Глава III. Биографический очерк барона Щелкалова, из которого наблюдательный читатель может догадаться, что такое подразумевается под словом "хлыщ"

  
   У меня есть знакомый - человек очень богатый, светский и умный. В свете его не любят и говорят, что у него злой язык, но свет за ним ухаживает именно потому, что он богат и зол. Свет его боится. Имеет ли он злой язык действительно - я не знаю; он просто видит вещи в настоящем их свете, владеет юмором и высказывает свое мнение обо всем и обо всех прямо, не входя ни в какие соображения и расчеты.

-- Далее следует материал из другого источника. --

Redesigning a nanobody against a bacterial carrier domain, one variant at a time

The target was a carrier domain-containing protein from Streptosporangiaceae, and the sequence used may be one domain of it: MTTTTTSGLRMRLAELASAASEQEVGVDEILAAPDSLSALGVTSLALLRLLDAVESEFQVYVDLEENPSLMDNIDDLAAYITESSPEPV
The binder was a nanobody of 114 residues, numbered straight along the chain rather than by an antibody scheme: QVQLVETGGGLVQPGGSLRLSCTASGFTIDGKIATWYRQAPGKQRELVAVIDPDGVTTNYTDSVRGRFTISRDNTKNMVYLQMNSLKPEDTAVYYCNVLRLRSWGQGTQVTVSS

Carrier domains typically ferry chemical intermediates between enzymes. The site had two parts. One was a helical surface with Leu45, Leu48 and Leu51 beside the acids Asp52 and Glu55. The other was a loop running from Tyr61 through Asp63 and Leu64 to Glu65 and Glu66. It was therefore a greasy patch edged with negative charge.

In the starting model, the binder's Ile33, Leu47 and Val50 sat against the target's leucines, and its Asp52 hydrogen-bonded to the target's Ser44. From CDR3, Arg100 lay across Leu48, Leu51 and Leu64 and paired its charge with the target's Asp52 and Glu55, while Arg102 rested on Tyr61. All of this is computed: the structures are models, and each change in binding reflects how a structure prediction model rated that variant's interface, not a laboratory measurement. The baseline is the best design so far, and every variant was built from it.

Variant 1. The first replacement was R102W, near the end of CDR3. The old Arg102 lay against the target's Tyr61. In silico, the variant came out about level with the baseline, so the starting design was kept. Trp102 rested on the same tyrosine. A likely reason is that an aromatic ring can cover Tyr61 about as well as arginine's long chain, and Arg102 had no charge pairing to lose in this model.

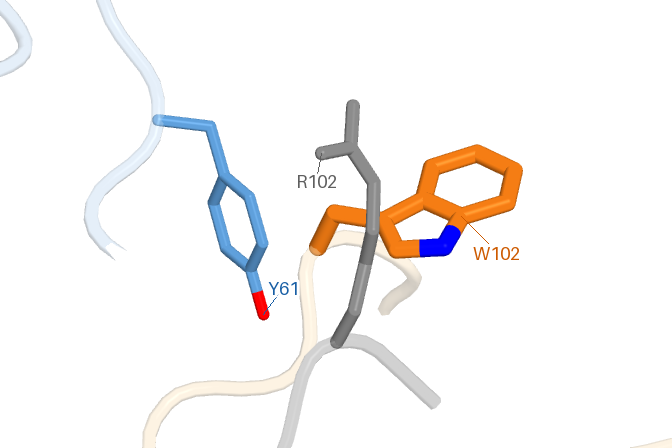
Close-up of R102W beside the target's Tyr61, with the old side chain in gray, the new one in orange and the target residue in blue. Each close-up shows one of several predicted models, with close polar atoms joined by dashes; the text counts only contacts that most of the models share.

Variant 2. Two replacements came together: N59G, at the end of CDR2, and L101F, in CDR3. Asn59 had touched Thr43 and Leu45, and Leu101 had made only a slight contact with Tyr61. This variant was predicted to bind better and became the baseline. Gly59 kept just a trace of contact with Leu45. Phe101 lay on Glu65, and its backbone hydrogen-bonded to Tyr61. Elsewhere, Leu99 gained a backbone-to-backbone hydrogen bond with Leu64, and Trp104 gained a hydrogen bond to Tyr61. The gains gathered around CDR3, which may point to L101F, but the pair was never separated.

   Через несколько времени после знаменитого вечера у Грибановых я встретился у него с бароном Щелкаловым. Это было утром.
   Щелкалов лежал, развалясь в креслах, с сигарой в зубах и с стеклышком в глазу. Хозяин назвал нас друг другу по имени.
   Барон слегка приподнялся, сделал движение головою и потом снова упал в кресло и начал меня рассматривать в свое стеклышко с ног до головы.
   - Я, кажется, имел удовольствие видеть вас недавно, - сказал я.
   Он сначала вопросительно и с недоумением посмотрел на меня, потом сказал сквозь зубы:
   - Очень может быть... где же это?
   - У Грибановых, - продолжал я.
   Он сделал вид, как будто припоминает, что это такое Грибановы.
   - Ах, да, - проговорил он через минуту, - Я был там.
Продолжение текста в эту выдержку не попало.